Two practical timing rules for Milwaukee families: visit Monday through Thursday whenever the school calendar allows, and if it has to be a weekend, arrive before 9 a.m. or after 4 p.m. Late-afternoon visits are often the most pleasant of the day, with the added bonus of sunset from the bluffs.
Family packing list and the safety rules
For any day trip, the non-negotiables are sturdy closed-toe shoes (not flip-flops, not water shoes, for any bluff trail), at least a liter of water per person, sun protection, bug spray for ticks and mosquitoes, a paper or downloaded map because cell service is patchy (Verizon outperforms AT&T), snacks, layers for the breezy bluff tops, and cash for the fish fry and some concessions. A baby backpack carrier beats a stroller on every bluff trail. If you're paddling, add kid-sized life jackets—the park rents them but availability varies.

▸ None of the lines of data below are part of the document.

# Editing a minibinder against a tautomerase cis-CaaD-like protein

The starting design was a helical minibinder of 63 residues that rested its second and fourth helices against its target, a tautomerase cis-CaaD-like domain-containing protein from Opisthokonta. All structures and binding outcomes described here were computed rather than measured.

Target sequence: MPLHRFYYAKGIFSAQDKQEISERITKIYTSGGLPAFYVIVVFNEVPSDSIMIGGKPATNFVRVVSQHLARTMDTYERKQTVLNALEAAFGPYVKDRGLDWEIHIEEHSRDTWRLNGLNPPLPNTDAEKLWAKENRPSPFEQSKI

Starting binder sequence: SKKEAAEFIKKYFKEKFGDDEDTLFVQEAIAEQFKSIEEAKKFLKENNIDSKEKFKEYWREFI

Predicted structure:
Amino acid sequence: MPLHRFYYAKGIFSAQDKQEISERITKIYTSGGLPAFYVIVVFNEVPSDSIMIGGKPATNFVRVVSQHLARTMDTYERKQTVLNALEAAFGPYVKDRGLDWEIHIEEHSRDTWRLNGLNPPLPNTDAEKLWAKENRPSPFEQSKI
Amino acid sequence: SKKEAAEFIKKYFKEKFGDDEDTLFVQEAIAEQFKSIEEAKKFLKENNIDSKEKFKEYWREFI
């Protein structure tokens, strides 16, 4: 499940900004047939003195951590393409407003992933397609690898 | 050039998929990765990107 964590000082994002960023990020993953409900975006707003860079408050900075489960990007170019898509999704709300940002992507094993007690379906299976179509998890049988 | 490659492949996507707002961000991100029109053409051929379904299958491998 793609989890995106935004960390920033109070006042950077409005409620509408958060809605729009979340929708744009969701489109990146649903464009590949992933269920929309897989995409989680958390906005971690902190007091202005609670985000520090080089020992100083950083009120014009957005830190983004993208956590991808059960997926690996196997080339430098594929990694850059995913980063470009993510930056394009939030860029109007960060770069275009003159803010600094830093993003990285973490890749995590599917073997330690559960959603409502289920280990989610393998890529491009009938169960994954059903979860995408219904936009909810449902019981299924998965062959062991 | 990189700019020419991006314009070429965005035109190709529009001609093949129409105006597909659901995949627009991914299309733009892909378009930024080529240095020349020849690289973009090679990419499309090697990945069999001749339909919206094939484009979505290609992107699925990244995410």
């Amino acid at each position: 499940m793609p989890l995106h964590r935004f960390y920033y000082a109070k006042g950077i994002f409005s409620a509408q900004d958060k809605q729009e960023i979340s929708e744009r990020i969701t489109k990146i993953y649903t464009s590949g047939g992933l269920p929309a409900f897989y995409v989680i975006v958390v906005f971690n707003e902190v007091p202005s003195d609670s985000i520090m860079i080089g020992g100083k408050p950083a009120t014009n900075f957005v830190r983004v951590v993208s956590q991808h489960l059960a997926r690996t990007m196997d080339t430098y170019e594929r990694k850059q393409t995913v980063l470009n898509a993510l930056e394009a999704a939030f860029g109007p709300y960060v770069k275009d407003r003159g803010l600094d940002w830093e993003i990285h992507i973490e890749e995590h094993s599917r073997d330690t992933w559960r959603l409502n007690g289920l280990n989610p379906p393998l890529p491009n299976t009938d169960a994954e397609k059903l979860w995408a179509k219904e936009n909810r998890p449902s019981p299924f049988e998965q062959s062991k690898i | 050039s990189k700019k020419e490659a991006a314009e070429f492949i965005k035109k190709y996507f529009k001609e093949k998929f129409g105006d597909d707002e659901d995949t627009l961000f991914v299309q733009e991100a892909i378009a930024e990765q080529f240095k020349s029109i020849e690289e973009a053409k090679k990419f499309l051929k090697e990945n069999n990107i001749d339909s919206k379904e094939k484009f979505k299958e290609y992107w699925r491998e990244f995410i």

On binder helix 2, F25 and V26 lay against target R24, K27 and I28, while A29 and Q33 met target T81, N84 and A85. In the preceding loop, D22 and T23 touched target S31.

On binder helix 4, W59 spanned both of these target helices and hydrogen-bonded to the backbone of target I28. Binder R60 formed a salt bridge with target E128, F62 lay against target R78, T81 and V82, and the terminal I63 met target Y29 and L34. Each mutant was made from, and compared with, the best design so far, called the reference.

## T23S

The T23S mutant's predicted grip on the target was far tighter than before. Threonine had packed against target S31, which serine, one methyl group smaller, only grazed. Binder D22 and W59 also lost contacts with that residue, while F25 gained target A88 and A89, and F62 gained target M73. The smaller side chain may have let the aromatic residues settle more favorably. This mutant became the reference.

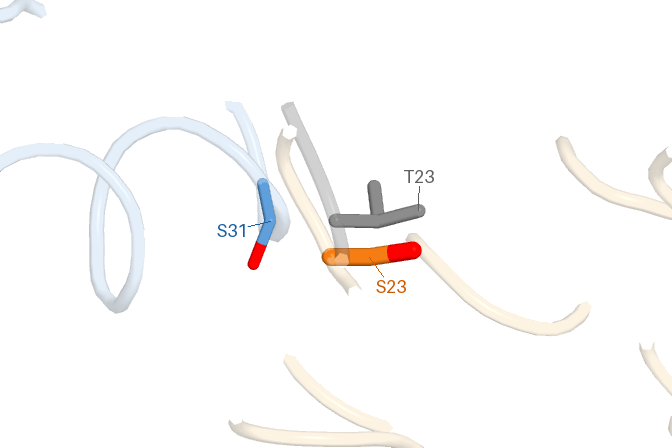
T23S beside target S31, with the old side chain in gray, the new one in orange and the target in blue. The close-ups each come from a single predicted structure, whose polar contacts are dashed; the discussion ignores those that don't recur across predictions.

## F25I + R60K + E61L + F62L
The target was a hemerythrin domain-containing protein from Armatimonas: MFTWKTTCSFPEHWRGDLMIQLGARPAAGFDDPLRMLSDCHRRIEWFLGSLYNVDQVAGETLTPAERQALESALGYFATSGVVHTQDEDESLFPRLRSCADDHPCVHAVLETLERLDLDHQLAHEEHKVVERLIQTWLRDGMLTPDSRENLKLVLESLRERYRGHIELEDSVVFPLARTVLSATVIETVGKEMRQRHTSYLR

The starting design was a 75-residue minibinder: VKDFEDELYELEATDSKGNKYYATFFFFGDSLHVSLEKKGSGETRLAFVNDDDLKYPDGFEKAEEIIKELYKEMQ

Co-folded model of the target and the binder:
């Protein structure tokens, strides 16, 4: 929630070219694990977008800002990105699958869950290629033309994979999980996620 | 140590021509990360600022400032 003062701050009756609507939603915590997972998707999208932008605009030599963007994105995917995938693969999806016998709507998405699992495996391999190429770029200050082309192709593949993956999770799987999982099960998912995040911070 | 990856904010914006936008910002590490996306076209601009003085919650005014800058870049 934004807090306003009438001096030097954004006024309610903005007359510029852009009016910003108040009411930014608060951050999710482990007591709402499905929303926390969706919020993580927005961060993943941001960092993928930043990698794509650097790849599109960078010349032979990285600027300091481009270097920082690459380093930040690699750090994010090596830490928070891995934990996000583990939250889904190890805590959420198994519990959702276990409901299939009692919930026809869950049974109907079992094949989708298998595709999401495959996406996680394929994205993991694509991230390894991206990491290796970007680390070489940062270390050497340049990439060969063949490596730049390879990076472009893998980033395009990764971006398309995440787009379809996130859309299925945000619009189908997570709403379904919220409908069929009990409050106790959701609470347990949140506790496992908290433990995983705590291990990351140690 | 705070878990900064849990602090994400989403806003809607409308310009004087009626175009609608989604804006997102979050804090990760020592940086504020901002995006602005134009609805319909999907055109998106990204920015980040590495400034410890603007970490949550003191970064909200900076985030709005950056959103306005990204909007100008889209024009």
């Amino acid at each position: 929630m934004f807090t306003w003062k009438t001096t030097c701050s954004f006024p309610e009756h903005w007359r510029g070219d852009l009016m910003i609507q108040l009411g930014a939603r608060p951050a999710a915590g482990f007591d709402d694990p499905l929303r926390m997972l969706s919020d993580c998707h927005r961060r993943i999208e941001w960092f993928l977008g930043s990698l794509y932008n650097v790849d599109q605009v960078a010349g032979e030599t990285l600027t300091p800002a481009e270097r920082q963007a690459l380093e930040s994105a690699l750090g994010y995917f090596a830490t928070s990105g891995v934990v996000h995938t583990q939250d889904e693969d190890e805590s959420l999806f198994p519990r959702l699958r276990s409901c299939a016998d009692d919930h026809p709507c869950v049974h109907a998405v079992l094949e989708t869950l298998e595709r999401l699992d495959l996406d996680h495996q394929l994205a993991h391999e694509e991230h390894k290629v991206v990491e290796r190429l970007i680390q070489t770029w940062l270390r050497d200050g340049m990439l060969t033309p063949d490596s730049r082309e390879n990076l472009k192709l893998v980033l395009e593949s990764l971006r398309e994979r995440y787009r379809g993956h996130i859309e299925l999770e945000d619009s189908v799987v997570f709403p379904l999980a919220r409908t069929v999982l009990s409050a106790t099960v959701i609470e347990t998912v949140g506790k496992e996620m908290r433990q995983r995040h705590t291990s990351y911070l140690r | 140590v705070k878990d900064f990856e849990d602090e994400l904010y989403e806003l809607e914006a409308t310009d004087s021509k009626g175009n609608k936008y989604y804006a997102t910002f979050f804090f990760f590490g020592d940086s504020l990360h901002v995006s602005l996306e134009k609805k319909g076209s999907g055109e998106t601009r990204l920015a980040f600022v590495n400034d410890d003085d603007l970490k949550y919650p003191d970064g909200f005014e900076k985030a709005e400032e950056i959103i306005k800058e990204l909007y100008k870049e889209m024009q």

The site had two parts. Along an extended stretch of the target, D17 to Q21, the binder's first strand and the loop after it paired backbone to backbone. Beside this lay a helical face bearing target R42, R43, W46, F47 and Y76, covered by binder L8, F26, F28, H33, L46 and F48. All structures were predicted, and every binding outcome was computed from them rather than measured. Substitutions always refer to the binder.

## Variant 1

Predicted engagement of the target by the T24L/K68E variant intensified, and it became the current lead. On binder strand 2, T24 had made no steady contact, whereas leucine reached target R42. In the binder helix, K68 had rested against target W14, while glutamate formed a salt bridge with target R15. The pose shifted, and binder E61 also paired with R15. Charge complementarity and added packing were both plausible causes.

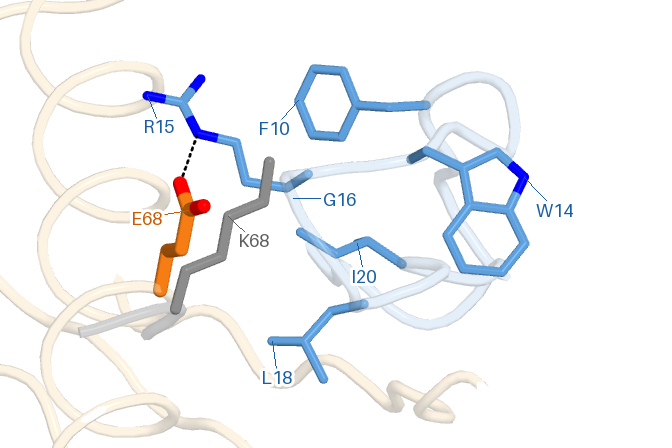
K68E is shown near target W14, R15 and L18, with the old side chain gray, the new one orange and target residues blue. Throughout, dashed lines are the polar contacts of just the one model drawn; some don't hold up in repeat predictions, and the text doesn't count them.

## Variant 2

The safety reality is that Devil's Lake is more dangerous than it looks. Cliff edges are unfenced, stone staircases get slick, and the park averages roughly one fatal fall a year. Hold young children's hands on every overlook, keep phones away from the edge, and if something goes wrong call 911 before trying to reach a ranger—Baraboo EMS provides the rope rescues. Car break-ins happen at trailhead lots, so don't leave valuables visible. And remember the 8-foot-leash rule for dogs on trails.
The takeaway
Devil's Lake rewards planning more than almost any Wisconsin destination. Book camping 11 months out, buy your sticker online, and pick your entrance with intention, and a park that can feel overrun on a July Saturday turns back into the 500-foot-quartzite-wonderland it's been since 1911. The sweet spots for Milwaukee-area families are a midweek summer day trip (leave by 6 a.m., home by dinner), a Friday-afternoon through Sunday camping weekend at Northern Lights in late September for fall color without the October peak, or a hybrid two-night trip that pairs a Devil's Lake hiking day with a Kalahari or Great Wolf waterpark day and a Circus World morning in Baraboo. The common thread is that the park works best when you treat it as a base camp rather than a checklist—and Milwaukee sits exactly close enough to do that several times a year.